## EXERCISE DESCRIPTION
Please print the entries below exactly, from the line with "lost ring packing." through the line with "and Leu49, respectively.", including both of those lines and leaving out all others.

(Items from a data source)
====

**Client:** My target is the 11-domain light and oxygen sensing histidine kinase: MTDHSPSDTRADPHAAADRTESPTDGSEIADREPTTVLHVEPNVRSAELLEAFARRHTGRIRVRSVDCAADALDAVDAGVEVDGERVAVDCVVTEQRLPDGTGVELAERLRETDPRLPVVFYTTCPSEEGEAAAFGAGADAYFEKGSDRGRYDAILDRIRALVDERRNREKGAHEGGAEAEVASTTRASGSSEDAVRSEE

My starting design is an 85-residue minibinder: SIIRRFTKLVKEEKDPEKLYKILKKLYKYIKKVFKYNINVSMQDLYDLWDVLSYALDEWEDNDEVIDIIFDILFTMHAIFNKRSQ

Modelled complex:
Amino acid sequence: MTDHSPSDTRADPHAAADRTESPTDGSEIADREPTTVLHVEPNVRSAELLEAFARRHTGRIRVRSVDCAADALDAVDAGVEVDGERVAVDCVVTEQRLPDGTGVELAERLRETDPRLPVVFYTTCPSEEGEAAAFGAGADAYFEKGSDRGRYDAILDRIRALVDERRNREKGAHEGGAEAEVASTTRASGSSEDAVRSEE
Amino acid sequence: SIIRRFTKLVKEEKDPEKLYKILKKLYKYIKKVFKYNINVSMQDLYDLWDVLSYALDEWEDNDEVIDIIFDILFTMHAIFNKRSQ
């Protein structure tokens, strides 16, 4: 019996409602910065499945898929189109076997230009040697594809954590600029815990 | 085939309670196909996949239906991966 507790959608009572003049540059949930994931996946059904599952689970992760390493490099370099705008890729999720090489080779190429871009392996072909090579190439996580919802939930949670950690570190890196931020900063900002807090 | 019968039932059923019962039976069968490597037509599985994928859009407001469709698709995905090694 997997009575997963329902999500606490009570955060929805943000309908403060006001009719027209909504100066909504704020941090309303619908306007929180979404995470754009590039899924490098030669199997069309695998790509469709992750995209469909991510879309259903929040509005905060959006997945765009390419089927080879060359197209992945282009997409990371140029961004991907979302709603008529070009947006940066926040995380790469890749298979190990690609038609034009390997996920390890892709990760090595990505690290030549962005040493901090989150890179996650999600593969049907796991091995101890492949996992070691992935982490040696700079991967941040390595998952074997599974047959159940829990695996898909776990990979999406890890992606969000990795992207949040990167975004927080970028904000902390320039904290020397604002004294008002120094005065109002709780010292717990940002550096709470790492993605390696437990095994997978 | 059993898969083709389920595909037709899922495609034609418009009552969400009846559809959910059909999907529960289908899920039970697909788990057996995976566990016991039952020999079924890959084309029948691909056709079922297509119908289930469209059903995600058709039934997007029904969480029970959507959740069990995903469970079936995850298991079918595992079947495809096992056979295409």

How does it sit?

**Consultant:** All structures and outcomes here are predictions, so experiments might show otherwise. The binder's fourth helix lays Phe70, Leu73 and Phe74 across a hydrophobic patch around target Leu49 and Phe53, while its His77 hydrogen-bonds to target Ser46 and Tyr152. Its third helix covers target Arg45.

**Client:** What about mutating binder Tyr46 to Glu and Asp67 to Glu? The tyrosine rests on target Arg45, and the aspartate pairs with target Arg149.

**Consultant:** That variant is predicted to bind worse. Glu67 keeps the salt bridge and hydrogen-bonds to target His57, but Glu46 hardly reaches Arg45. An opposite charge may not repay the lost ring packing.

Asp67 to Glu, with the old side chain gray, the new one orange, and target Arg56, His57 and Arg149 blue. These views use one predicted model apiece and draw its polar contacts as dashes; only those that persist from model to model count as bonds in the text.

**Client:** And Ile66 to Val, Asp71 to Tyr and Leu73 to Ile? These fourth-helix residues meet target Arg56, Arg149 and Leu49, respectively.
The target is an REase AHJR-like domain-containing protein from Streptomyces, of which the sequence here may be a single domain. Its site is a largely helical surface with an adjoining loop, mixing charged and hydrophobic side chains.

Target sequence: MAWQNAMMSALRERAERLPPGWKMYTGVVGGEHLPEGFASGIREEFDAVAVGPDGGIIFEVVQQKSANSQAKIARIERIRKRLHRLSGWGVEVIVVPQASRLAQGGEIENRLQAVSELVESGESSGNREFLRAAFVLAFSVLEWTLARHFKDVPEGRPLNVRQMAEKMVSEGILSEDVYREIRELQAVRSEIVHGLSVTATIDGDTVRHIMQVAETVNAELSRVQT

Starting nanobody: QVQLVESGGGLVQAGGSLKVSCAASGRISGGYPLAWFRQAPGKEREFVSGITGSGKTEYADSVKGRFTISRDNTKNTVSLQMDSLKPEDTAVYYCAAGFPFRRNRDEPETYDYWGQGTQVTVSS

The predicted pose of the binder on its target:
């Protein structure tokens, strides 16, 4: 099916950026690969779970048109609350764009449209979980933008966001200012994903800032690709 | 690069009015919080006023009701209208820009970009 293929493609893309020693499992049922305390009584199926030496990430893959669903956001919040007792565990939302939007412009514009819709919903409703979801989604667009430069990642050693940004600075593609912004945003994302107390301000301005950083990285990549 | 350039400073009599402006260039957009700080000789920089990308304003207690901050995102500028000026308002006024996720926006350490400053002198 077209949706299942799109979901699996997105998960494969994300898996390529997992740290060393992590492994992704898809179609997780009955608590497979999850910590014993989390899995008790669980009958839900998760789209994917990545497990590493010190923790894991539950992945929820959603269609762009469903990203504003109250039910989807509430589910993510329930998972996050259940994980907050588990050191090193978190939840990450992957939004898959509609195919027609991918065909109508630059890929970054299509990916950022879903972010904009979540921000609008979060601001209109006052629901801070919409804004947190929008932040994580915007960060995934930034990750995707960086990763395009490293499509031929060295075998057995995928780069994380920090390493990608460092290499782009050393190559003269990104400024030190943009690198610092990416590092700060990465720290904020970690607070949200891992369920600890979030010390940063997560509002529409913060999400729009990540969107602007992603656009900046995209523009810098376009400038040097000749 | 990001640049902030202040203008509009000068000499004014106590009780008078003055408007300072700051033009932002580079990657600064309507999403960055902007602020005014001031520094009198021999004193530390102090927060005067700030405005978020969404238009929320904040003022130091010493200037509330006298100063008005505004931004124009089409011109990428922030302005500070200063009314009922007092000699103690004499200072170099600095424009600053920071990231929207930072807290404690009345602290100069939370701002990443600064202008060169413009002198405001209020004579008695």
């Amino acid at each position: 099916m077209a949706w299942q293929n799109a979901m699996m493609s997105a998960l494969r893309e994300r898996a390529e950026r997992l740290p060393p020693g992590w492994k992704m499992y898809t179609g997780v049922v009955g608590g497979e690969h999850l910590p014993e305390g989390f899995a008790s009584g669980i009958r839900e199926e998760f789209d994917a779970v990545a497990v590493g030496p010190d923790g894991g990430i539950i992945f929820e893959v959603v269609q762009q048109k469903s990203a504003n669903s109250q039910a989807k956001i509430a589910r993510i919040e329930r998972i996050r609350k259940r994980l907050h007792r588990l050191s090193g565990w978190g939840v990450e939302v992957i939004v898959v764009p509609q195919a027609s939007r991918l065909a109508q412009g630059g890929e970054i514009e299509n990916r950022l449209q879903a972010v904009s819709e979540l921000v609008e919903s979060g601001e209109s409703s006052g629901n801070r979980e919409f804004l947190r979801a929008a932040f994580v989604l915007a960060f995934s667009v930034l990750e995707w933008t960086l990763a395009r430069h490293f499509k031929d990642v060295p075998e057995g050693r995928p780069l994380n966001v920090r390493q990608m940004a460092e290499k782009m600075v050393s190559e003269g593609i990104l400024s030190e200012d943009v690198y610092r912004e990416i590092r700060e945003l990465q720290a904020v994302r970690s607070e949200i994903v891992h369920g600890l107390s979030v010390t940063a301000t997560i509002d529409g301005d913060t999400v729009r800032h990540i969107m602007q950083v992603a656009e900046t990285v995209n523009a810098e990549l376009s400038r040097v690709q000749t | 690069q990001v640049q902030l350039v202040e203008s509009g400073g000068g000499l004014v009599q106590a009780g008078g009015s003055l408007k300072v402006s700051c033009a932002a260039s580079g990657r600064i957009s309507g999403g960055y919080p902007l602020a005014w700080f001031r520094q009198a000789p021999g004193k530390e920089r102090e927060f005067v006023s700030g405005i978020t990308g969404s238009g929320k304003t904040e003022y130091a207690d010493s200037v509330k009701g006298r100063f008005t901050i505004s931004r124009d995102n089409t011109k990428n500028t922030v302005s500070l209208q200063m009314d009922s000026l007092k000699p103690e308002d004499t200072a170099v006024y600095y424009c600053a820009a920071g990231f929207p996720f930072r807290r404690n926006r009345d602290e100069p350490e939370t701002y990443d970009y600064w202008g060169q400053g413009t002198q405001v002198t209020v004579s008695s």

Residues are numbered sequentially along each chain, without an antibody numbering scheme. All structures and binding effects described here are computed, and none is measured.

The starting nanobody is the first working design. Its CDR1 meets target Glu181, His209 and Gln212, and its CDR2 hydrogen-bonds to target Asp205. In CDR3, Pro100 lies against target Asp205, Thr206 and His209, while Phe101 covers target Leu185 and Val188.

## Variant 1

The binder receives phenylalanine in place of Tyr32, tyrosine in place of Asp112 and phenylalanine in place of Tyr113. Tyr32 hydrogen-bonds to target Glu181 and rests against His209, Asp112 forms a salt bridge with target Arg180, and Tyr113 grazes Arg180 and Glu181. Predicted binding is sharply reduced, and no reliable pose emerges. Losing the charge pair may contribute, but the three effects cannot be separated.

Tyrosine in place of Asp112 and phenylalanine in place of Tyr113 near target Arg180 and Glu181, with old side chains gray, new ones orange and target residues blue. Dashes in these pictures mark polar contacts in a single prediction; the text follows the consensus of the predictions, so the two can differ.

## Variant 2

====

## SOLUTION TO THIS EXERCISE
**Consultant:** That variant is predicted to bind worse. Glu67 keeps the salt bridge and hydrogen-bonds to target His57, but Glu46 hardly reaches Arg45. An opposite charge may not repay the lost ring packing.

Asp67 to Glu, with the old side chain gray, the new one orange, and target Arg56, His57 and Arg149 blue. These views use one predicted model apiece and draw its polar contacts as dashes; only those that persist from model to model count as bonds in the text.

**Client:** And Ile66 to Val, Asp71 to Tyr and Leu73 to Ile? These fourth-helix residues meet target Arg56, Arg149 and Leu49, respectively.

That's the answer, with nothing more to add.